- _Task to complete_:
In the records below, begin at the line that has "A nanobody against" and stop after the line that has "Target, the aldolase"; quote those lines verbatim and nothing more.

------

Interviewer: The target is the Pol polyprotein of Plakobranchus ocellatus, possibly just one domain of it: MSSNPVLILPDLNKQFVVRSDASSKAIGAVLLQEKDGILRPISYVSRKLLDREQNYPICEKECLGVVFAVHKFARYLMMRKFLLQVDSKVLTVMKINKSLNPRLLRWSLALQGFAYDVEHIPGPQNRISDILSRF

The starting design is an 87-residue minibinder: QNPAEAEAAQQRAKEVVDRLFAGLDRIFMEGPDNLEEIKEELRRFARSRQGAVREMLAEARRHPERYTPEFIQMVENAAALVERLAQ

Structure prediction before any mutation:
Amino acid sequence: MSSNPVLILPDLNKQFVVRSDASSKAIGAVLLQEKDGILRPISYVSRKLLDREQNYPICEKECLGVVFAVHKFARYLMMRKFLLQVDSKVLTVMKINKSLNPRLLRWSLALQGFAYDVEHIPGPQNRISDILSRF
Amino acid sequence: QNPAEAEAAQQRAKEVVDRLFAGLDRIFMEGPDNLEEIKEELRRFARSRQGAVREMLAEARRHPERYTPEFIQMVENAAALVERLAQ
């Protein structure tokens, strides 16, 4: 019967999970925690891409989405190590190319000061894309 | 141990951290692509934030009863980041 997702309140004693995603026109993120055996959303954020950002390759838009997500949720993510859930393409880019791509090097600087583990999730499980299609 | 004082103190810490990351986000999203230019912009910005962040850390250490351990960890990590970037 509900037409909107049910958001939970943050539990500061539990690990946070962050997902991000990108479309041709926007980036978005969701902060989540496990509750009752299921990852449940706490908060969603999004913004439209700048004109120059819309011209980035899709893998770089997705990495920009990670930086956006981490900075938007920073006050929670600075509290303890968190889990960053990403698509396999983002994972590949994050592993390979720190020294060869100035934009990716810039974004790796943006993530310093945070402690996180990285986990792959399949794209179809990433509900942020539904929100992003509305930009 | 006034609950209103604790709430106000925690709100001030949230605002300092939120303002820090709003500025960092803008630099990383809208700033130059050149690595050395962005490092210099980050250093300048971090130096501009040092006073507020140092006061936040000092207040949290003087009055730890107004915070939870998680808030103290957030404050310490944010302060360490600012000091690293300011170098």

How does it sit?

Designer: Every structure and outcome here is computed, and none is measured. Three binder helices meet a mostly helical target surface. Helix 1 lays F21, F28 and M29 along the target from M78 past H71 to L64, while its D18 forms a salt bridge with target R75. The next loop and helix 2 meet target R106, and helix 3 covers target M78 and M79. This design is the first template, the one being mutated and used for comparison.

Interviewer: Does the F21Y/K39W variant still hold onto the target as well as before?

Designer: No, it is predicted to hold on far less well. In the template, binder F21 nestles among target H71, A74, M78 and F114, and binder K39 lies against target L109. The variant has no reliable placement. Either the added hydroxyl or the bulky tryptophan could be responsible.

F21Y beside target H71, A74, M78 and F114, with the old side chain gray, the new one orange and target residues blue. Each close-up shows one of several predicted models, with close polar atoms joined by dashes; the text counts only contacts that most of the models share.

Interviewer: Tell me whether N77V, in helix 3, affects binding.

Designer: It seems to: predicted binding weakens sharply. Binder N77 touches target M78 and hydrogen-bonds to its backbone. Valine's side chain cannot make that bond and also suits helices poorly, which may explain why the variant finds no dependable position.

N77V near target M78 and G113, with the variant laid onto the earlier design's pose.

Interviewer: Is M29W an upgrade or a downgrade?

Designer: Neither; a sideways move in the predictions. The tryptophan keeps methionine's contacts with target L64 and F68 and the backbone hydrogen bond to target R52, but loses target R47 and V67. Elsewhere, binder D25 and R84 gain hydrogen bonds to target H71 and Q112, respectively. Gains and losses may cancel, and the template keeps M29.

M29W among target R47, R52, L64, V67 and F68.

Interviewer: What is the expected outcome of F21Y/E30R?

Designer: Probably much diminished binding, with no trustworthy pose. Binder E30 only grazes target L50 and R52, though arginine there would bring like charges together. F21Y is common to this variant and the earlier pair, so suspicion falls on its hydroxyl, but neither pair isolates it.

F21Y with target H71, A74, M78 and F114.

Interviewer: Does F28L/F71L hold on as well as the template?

------

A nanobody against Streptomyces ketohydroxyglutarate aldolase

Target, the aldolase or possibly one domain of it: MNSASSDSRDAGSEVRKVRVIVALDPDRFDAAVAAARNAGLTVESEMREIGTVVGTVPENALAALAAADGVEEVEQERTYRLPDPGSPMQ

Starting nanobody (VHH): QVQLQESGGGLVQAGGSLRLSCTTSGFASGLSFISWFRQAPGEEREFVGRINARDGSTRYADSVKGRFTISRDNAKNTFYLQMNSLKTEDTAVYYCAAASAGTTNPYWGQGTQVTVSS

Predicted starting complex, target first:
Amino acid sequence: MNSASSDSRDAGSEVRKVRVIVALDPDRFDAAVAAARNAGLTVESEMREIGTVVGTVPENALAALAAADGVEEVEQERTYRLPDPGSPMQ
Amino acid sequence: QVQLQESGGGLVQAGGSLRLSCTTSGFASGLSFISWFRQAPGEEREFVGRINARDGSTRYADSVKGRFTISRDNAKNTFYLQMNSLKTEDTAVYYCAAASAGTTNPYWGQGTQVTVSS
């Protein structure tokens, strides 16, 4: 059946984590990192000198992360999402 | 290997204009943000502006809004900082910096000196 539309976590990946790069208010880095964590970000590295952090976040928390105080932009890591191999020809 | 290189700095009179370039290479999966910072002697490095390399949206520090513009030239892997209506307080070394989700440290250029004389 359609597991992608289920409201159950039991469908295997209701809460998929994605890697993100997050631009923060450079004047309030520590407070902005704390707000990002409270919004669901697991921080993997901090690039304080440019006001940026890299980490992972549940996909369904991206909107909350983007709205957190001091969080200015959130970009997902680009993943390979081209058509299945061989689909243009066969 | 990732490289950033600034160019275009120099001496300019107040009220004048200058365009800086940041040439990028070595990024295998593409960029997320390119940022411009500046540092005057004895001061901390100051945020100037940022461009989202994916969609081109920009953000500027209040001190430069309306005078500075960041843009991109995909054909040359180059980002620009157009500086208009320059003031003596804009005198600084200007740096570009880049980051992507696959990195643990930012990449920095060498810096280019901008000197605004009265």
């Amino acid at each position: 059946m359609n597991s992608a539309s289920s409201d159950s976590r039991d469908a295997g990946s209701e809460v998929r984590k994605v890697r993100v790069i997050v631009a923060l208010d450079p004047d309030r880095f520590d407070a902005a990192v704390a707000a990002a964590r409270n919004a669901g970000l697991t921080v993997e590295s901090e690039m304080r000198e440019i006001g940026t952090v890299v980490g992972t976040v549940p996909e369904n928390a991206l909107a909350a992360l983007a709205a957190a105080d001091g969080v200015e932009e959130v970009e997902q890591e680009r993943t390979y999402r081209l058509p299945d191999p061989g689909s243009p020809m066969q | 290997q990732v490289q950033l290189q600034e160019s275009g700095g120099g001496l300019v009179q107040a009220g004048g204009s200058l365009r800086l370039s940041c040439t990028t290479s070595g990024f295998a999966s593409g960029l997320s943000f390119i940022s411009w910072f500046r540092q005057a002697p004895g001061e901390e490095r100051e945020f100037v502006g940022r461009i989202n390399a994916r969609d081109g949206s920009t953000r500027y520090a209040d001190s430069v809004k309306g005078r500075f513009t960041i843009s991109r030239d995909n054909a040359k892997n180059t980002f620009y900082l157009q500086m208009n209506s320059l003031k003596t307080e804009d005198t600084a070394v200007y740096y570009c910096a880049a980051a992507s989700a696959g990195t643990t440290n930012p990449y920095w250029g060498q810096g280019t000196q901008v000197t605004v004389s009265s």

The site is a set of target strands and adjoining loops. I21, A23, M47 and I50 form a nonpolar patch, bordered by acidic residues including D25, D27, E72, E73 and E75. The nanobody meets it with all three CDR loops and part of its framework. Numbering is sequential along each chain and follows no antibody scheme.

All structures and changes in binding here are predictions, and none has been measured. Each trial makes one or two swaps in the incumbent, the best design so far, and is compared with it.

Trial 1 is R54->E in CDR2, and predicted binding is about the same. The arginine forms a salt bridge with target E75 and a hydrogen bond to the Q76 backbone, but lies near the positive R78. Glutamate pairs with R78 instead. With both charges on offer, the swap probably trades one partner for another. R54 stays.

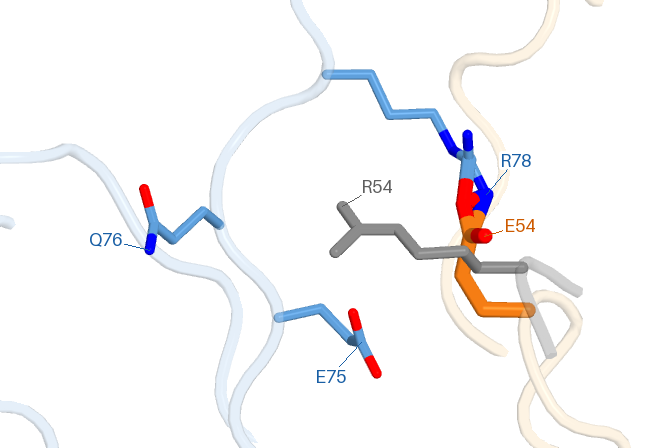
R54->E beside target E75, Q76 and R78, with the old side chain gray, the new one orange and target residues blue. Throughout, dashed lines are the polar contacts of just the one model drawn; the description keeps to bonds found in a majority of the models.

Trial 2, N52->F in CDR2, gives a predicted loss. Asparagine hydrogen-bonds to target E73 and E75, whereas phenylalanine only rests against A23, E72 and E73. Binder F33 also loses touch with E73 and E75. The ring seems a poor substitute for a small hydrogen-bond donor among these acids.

------

- _Answer box_:
A nanobody against Streptomyces ketohydroxyglutarate aldolase

Target, the aldolase or possibly one domain of it: MNSASSDSRDAGSEVRKVRVIVALDPDRFDAAVAAARNAGLTVESEMREIGTVVGTVPENALAALAAADGVEEVEQERTYRLPDPGSPMQ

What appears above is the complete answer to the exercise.